Однажды среди мужчин в сюртуках и шляпах и дам в длинных белых платьях я приметил полную пожилую женщину, которая толкала перед собой небольшую тележку; согнувшись почти вдвое, она медленно, вперевалку шла в мою сторону. Взгляд мой упал на нее, как только она показалась на расстоянии квартала. Я смотрел, как она приближается, останавливаясь перед террасами кафе, предлагая посетителям свой товар, — пока не прогонит кто-то из официантов.

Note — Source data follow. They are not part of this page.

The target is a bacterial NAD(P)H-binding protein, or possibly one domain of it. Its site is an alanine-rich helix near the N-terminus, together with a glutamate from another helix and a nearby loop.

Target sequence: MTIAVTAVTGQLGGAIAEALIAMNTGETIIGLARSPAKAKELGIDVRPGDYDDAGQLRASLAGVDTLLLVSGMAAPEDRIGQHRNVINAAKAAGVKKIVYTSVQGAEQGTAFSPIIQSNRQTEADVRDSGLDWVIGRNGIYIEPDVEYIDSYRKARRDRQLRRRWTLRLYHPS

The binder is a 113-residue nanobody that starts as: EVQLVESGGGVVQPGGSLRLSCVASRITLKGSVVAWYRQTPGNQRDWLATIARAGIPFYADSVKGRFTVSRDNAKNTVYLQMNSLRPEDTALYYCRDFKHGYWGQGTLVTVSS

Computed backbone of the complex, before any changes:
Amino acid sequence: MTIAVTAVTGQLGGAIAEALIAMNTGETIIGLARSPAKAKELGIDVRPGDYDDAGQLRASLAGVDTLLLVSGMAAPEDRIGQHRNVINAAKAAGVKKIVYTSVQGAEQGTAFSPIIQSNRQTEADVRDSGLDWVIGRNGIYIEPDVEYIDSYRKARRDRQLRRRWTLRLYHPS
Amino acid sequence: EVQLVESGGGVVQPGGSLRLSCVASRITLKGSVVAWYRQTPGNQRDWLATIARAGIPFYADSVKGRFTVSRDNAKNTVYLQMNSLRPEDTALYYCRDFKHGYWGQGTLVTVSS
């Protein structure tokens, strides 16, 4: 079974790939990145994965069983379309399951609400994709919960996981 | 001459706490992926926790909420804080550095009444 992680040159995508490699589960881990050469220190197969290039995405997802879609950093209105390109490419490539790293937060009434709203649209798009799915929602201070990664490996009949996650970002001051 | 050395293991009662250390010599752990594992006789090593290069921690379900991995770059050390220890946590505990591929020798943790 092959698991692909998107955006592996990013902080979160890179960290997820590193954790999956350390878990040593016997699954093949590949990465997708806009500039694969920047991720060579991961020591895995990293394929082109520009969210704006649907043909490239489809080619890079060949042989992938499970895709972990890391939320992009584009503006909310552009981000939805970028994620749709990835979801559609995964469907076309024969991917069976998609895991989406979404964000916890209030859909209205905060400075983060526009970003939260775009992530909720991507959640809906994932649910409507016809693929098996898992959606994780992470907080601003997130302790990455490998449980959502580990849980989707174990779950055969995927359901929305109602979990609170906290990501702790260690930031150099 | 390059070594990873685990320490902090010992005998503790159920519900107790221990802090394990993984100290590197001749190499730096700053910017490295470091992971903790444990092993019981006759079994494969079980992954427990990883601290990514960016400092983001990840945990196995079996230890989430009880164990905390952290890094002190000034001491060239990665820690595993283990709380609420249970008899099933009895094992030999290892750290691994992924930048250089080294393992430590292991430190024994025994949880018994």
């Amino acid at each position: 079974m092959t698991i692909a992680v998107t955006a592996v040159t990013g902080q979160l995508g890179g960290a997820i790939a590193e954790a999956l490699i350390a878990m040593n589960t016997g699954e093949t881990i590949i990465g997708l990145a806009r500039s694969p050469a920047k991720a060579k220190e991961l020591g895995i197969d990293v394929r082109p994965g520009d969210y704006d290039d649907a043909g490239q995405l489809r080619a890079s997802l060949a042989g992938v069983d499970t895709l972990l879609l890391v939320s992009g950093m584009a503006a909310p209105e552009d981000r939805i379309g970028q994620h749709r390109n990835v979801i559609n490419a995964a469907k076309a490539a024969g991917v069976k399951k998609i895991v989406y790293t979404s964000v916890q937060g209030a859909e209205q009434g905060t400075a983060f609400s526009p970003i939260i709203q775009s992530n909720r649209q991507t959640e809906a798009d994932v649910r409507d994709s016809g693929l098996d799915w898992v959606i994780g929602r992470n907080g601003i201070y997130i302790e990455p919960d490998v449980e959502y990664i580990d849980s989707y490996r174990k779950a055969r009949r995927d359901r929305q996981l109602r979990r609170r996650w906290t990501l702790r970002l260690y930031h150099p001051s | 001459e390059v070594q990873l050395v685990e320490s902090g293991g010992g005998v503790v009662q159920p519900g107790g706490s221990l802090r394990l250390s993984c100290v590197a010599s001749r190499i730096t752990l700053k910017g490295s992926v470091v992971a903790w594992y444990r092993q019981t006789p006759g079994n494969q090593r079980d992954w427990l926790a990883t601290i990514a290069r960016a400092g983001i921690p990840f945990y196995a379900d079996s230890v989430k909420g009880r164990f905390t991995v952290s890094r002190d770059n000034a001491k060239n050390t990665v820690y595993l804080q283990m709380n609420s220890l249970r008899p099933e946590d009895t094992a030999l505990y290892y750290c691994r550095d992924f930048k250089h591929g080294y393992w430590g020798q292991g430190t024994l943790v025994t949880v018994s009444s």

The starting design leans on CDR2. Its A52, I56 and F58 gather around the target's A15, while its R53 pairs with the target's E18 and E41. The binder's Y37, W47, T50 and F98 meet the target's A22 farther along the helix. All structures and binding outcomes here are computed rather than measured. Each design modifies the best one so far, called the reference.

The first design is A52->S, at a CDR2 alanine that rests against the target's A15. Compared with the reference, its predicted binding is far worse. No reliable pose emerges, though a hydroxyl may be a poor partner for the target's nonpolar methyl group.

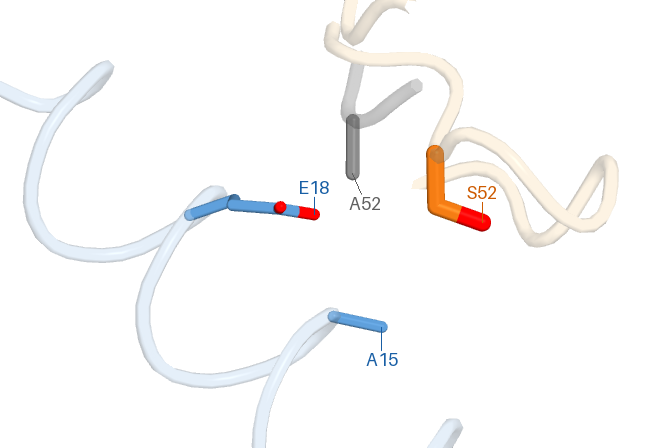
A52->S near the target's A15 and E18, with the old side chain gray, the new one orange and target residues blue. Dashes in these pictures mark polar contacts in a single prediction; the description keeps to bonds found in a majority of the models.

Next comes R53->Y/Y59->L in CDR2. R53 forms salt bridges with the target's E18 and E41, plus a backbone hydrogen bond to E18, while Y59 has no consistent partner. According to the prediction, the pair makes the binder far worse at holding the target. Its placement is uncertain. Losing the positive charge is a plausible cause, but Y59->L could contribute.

Если посетитель проявлял хотя бы искру интереса, официант, следуя некоему негласному коду, оставлял ее в покое, давая возможность заработать. Зрелище было незабываемое. Согбенная от старости, узловатые пальцы, лицо — морщинистое, точно скорлупа грецкого ореха. Ярко светило летнее солнце, но одеяние ее выглядело выцветшими лохмотьями. При этом лицо было жизнерадостное. Она явно была одной из тех старушек, которые в силу своего характера постоянно лучатся светом. Когда она приблизилась, я заметил, что губы ее непрестанно шевелятся, будто она бормочет нечто себе под нос — такое часто можно увидеть в любом городе. Наконец она добралась до террасы, на которой сидел я, перехватила мой взгляд.

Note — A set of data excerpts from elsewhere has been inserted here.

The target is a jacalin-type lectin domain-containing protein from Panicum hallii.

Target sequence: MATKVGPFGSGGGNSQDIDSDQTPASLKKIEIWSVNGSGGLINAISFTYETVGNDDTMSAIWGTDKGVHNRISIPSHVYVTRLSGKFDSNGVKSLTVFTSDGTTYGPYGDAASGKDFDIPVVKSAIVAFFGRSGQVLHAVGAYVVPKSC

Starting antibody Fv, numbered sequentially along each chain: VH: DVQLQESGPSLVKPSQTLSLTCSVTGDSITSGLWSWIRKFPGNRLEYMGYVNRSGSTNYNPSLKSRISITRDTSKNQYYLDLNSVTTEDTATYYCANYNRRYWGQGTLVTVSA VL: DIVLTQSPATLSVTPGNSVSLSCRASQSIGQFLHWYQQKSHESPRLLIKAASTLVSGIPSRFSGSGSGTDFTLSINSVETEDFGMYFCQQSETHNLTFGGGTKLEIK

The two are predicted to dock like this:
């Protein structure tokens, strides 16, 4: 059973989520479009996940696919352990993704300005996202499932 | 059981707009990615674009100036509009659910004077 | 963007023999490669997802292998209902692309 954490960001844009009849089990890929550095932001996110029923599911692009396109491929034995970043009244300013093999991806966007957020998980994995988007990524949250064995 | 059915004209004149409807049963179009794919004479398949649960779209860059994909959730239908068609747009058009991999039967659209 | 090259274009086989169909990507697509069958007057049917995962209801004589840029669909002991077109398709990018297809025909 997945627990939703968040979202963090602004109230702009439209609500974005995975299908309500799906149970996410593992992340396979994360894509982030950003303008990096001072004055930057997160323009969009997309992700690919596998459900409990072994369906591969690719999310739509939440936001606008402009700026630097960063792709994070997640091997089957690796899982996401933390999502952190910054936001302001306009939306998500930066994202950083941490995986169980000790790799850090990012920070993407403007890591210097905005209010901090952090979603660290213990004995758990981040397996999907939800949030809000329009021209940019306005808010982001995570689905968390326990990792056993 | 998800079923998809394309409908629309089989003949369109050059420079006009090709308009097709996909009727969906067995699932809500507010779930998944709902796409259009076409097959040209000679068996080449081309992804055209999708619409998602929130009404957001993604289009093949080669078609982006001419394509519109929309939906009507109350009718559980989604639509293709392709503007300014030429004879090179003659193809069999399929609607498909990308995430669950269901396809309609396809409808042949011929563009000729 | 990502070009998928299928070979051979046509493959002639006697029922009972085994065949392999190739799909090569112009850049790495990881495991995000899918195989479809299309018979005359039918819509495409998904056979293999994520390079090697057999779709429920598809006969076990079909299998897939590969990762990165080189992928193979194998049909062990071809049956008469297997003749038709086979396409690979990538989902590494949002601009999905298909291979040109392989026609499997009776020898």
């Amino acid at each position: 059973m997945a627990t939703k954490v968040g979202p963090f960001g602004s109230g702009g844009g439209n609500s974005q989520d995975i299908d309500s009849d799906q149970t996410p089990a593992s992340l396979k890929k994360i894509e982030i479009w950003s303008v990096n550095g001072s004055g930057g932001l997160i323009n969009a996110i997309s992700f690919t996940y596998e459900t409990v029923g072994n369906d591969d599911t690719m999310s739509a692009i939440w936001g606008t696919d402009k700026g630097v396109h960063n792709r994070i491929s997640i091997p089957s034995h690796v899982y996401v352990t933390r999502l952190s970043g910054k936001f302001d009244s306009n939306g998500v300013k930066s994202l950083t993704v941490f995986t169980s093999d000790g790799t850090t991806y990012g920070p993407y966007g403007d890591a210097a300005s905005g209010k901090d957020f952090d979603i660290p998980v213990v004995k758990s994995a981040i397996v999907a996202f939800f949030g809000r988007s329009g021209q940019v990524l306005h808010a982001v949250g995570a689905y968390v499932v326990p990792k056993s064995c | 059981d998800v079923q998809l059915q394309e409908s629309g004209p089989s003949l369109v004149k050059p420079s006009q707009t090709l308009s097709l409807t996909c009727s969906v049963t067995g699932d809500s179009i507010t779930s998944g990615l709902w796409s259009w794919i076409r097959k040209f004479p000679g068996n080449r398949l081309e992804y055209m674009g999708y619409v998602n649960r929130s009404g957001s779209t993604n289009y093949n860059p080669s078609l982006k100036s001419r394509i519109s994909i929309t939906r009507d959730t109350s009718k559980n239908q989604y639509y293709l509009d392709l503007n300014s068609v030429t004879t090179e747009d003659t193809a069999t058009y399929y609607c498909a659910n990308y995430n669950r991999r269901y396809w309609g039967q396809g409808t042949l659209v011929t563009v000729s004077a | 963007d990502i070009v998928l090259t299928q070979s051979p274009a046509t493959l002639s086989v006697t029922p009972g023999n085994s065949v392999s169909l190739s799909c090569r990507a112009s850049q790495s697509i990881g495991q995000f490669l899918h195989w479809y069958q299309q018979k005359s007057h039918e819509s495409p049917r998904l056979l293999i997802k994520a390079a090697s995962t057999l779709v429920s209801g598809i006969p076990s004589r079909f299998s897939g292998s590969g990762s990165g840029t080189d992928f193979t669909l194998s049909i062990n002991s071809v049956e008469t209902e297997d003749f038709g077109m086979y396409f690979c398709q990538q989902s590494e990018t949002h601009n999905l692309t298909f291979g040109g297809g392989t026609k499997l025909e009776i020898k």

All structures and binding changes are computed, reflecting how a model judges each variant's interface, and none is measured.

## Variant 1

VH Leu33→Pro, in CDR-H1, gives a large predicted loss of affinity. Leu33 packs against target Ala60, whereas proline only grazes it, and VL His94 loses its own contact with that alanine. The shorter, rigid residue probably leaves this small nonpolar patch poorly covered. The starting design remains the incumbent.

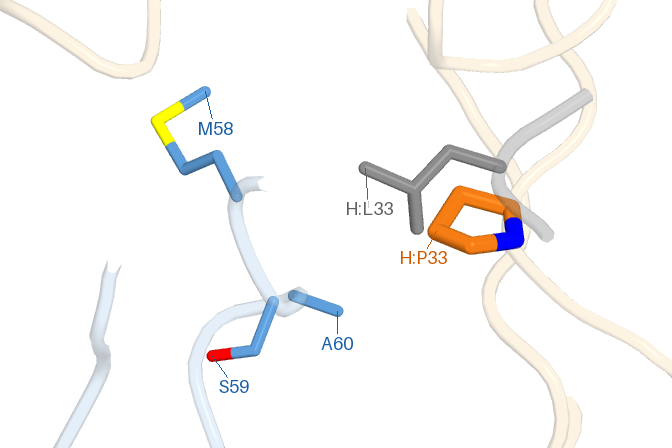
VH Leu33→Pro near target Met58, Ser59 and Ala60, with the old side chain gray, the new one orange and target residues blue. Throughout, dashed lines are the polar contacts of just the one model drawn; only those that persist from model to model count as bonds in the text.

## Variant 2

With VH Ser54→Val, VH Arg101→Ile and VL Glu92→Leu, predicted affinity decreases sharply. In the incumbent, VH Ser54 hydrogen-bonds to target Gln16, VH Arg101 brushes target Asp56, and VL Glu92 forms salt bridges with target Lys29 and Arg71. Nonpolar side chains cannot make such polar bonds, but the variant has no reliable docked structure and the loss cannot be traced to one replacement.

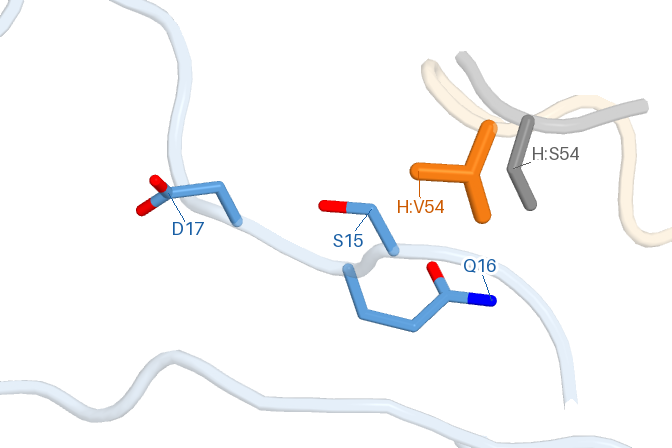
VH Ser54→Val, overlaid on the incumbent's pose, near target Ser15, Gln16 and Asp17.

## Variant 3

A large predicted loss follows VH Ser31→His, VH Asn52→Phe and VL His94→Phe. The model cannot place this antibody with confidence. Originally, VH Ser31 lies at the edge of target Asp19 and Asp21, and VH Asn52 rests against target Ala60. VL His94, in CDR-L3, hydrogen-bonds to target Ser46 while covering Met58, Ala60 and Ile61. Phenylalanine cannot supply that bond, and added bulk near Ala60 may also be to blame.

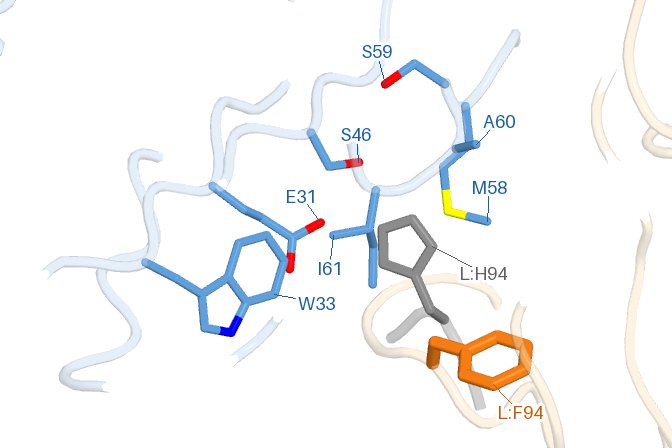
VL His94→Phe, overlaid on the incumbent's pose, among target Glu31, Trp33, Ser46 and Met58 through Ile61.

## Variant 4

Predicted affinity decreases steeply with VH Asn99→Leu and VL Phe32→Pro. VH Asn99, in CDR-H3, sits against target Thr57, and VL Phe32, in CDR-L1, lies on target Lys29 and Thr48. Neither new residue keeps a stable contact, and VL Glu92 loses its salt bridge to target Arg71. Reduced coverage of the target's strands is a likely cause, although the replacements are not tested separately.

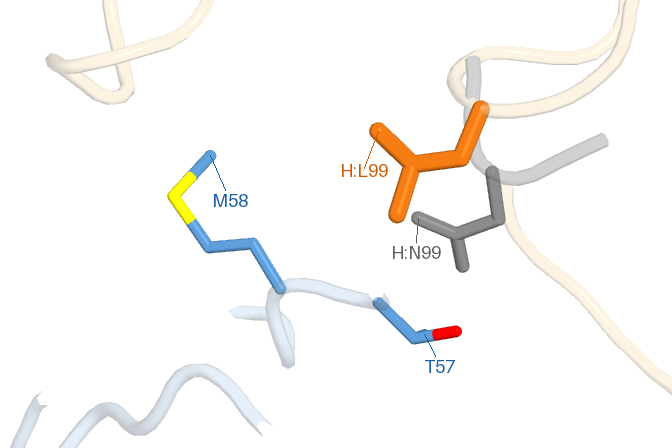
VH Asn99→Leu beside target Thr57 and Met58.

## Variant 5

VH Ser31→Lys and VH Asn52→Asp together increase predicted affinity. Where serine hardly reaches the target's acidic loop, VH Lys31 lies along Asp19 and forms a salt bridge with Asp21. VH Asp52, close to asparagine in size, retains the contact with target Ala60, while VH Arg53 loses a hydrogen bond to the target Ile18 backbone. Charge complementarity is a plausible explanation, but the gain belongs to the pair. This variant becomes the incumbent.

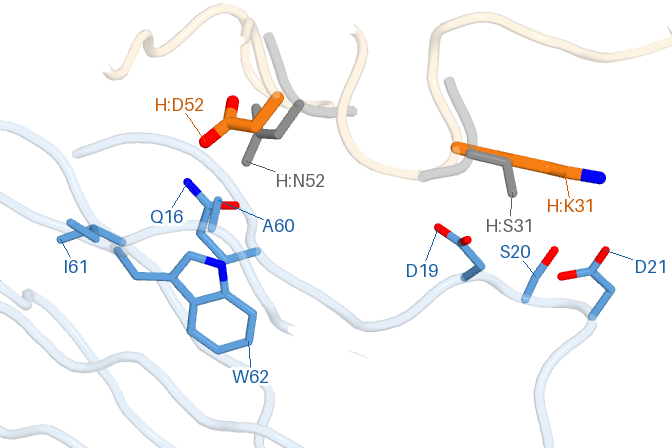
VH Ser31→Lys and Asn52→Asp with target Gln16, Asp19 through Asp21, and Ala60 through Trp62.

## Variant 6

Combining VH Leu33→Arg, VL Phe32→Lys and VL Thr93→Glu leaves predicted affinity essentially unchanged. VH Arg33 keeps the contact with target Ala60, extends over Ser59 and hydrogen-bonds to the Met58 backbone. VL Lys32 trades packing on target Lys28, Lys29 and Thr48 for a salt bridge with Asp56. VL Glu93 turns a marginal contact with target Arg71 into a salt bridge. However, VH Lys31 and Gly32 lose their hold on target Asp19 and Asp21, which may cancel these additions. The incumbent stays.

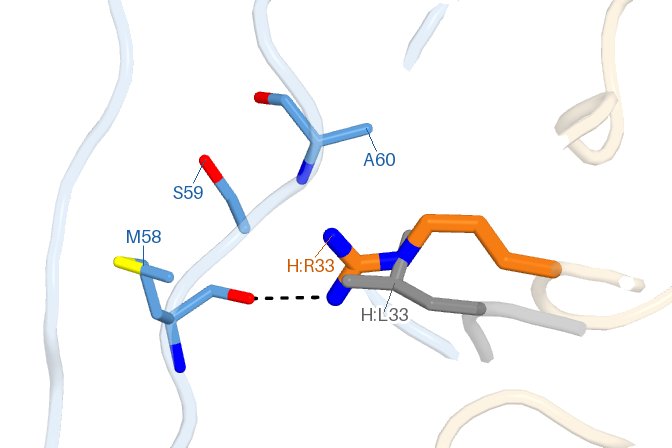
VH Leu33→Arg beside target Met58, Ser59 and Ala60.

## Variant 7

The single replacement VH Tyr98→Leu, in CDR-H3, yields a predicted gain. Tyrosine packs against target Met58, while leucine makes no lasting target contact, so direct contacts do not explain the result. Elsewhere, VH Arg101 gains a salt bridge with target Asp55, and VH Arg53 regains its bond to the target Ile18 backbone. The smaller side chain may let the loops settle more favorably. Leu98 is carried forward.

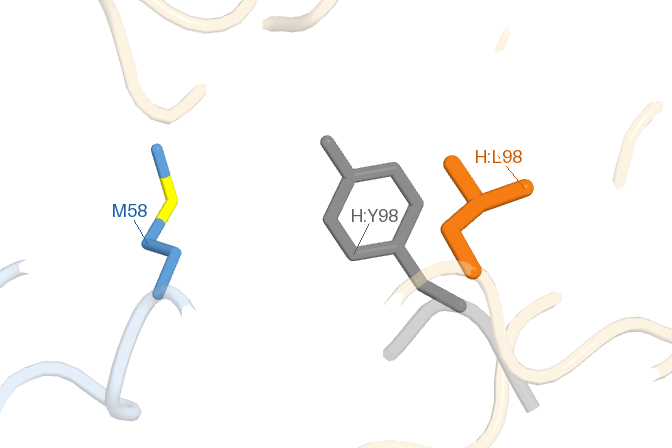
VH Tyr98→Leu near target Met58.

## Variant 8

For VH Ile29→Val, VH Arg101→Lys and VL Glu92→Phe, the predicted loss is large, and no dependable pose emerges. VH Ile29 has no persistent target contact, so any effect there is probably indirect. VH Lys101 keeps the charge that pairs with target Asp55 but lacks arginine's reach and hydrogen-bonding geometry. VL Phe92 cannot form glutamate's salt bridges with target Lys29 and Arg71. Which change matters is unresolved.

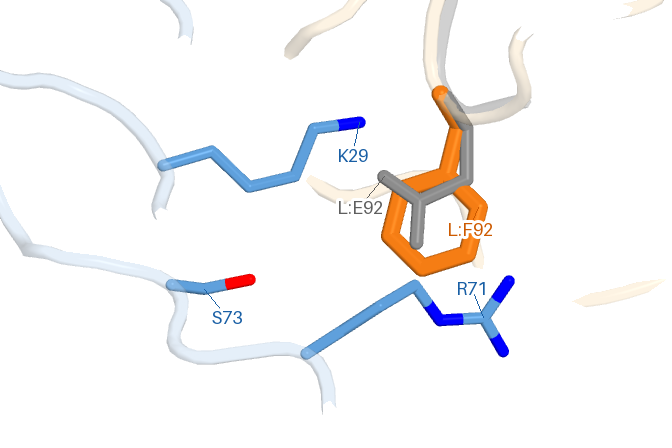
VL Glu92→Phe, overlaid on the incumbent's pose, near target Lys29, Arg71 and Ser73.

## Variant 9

«Книжку не желаете, господин?» — осведомилась она. Говорила она с акцентом, но с каким — я не разобрал. Наверное, иностранка, как и я, подумалось мне. Заметив ее, из кафе выскочил официант и рявкнул, чтобы не приставала к посетителям. Я отогнал его движением руки.

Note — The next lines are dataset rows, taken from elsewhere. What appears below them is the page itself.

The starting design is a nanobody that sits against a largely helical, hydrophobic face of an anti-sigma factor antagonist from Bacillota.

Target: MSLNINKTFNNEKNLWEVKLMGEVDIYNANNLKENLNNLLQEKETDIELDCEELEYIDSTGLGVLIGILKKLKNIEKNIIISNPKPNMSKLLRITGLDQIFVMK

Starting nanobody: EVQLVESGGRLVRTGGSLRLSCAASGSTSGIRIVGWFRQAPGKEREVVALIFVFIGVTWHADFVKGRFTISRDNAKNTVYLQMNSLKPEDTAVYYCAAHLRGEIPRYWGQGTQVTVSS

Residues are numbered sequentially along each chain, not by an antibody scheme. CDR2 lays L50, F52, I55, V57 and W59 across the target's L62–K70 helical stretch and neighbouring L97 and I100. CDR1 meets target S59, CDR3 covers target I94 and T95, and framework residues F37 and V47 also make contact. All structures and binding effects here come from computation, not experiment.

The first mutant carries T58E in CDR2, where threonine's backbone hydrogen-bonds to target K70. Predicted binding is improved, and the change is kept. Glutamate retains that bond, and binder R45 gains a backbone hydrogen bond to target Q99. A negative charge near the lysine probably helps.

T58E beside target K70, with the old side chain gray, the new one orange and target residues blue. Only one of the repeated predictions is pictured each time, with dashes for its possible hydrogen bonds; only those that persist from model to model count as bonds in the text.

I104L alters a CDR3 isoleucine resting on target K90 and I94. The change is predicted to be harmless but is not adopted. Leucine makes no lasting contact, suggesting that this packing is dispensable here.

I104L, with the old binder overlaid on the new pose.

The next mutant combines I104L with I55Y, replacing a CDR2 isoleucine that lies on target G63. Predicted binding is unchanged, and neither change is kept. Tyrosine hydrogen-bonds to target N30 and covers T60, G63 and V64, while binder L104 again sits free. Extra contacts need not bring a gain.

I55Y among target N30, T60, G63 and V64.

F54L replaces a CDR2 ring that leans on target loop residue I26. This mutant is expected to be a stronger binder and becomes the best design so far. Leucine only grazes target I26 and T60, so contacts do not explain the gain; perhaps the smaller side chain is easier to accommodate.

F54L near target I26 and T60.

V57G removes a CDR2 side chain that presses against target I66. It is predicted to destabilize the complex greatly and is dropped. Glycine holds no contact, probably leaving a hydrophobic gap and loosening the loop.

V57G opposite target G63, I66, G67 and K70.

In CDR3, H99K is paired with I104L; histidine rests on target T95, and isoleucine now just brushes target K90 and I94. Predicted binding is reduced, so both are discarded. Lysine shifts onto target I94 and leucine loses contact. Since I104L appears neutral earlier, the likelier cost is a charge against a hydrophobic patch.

Она была книгоношей — зрелище в те времена редкостное, хотя некогда это занятие считалось благороднейшей из уличных профессий. Впрочем, к 1913 году книгоноши почти вымерли. Я хотел выказать ей уважение, хоть как-то помочь — туристы склонны к таким жестам. Подозвал, чтобы она придвинула свою тележку со старыми книгами поближе. Она придвинула, и я услышал, как она декламирует нараспев — будто заклинание, которое сделалось рефлекторным за счет частого произнесения: «Приключения, детективы, рассказы о привидениях, любовные романы, новые и старые книги из ближних и дальних краев, всего по два франка!» Она продолжала выпевать, когда откинула полог с тележки и представила мне свой товар. Книги были старомодные, эксцентричные. Они, как и старуха, являлись отголосками ушедшей эпохи. С первого взгляда меня ничто не заинтересовало, но все же я попросил ее что-нибудь порекомендовать. «Все хороши, месье, лучшие книги своего времени. По два франка штука, шесть за десять». Она продолжала тихо бубнить, а я еще раз оглядел ее жалкое собрание и выбрал одну наугад. «Что про эту скажете?» — спросил я. «Понятия не имею, — откликнулась она, — потому как, говоря по совести, месье, не большая я охотница до чтения». Она нервически рассмеялась, смех прервался чахоточным кашлем, после чего она мастерски сплюнула на тротуар. «По крайней мере, до такого чтения», — добавила она. «Время, месье, — продолжила старуха, несмотря на то что я промолчал, — я читаю время. И будущее, и прошлое. Я большая мастерица древнего ремесла вспоминать, что было, и предсказывать, что будет. И всего-то за два франка».